View Single Post
  #8   Report Post  
Bob Marcus
 
Posts: n/a
Default Euphonic versus accurate

"Wylie Williams" wrote in message ...
John La Grou of Millennia Media, Inc. wrote
(p.s., I also found it amusing that an engineer looking for a
"natural" sound selected a "warm" micamp. Not that the end result
wasn't musically rich and beautiful, but "euphonic" and "accurate" are
usually mutually exclusive audio ideas.)

I have heard essentially that statement so many times from so many sources.
What is the conflict with euphonic (sounding good) and accurate, anyway?
What is our definition of "accurate" that makes it conflict with
"enjoyable"??

Great question. "Accurate," as it is generally used by the more
technical types here, means accurate to what's on the disk. Whether
this "sounds like live acoustic music in real space" depends on how
good a job the recording engineer did. And, as you know, that can
vary. A lot.

There's also the matter of taste, as some others have pointed out.
Anybody who thinks euphonic and accurate are mutually exclusive
probably has a preference for a certain kind of sound. Some people
think violins, reproduced accurately, are screechy. Turning down the
treble sounds more pleasant to them. Euphonic, but not accurate.

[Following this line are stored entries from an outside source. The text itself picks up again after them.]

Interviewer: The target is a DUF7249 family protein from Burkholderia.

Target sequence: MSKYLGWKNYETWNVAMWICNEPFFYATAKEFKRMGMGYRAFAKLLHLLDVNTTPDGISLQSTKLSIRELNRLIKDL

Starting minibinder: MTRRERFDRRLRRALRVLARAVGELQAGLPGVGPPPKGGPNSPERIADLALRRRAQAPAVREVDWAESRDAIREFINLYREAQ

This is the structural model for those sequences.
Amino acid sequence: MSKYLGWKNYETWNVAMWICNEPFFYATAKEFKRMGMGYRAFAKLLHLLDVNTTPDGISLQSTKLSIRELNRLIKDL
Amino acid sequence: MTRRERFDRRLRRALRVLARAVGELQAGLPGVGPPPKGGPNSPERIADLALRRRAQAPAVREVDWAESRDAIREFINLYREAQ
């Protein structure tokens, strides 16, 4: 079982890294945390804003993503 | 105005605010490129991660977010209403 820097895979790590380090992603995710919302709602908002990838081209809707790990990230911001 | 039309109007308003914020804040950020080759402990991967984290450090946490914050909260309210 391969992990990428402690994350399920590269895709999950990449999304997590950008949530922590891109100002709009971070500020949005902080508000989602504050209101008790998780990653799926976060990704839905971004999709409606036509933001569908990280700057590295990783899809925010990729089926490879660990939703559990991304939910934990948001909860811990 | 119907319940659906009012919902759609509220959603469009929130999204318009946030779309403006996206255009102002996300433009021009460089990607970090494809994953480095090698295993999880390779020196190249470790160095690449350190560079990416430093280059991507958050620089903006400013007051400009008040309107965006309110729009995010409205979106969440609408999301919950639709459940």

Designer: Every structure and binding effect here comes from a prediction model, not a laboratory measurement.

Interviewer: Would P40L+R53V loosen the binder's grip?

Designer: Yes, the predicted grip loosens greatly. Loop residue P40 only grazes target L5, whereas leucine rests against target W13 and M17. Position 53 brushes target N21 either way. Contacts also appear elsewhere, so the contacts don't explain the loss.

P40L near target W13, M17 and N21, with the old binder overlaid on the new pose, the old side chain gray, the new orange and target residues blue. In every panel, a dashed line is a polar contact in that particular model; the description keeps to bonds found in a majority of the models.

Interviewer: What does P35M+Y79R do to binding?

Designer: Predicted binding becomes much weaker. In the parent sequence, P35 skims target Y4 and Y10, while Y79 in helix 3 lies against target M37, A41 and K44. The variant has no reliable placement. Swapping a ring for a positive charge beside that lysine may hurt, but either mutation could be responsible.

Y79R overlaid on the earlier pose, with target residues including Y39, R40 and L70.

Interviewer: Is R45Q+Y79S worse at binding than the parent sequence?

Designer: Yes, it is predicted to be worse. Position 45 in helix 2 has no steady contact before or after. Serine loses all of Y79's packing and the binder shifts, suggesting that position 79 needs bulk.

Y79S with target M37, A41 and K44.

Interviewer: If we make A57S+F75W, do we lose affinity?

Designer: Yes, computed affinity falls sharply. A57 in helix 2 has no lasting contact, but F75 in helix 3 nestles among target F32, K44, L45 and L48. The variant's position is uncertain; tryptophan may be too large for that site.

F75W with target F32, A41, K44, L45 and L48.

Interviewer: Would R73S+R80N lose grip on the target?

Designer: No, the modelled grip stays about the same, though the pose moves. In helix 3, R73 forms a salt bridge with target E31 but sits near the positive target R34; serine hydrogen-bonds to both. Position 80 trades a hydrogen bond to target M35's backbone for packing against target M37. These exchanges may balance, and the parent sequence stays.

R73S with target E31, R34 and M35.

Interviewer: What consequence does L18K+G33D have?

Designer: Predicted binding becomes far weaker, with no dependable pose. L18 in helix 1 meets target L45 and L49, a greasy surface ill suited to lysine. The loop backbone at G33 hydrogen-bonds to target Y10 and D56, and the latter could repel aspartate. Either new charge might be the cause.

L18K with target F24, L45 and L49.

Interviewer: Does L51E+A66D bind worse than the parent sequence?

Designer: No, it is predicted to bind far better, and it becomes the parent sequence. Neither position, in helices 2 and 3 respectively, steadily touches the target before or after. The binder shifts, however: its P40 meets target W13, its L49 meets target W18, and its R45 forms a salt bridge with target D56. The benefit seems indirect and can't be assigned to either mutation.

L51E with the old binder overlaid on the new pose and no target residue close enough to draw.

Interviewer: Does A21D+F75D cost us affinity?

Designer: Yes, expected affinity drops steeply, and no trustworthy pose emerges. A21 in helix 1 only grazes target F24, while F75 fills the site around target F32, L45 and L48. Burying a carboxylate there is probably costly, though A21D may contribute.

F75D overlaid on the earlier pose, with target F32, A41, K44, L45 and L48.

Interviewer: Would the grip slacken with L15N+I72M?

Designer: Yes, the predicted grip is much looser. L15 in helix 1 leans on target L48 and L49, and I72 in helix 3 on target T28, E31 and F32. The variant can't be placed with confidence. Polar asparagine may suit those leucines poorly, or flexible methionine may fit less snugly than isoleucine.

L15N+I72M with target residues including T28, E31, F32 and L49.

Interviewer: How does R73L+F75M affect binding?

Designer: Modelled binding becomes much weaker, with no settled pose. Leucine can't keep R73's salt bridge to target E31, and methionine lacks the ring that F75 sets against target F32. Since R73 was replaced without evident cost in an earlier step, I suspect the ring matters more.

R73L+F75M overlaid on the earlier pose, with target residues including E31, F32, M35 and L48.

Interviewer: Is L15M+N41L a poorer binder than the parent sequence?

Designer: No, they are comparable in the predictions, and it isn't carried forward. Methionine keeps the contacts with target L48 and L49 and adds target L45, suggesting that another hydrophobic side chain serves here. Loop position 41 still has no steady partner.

From an engineering standpoint, I'd like equipment to be as accurate
as possible, so that when I get a really good recording, I can enjoy
it exactly as it was made. But occasionally I'll give the tone
controls a tweak, and others own equalizers to give them even more
control over the final sound.

So there's no inherent conflict. They're two goals, which for each
individual sometimes coincide and other times conflict.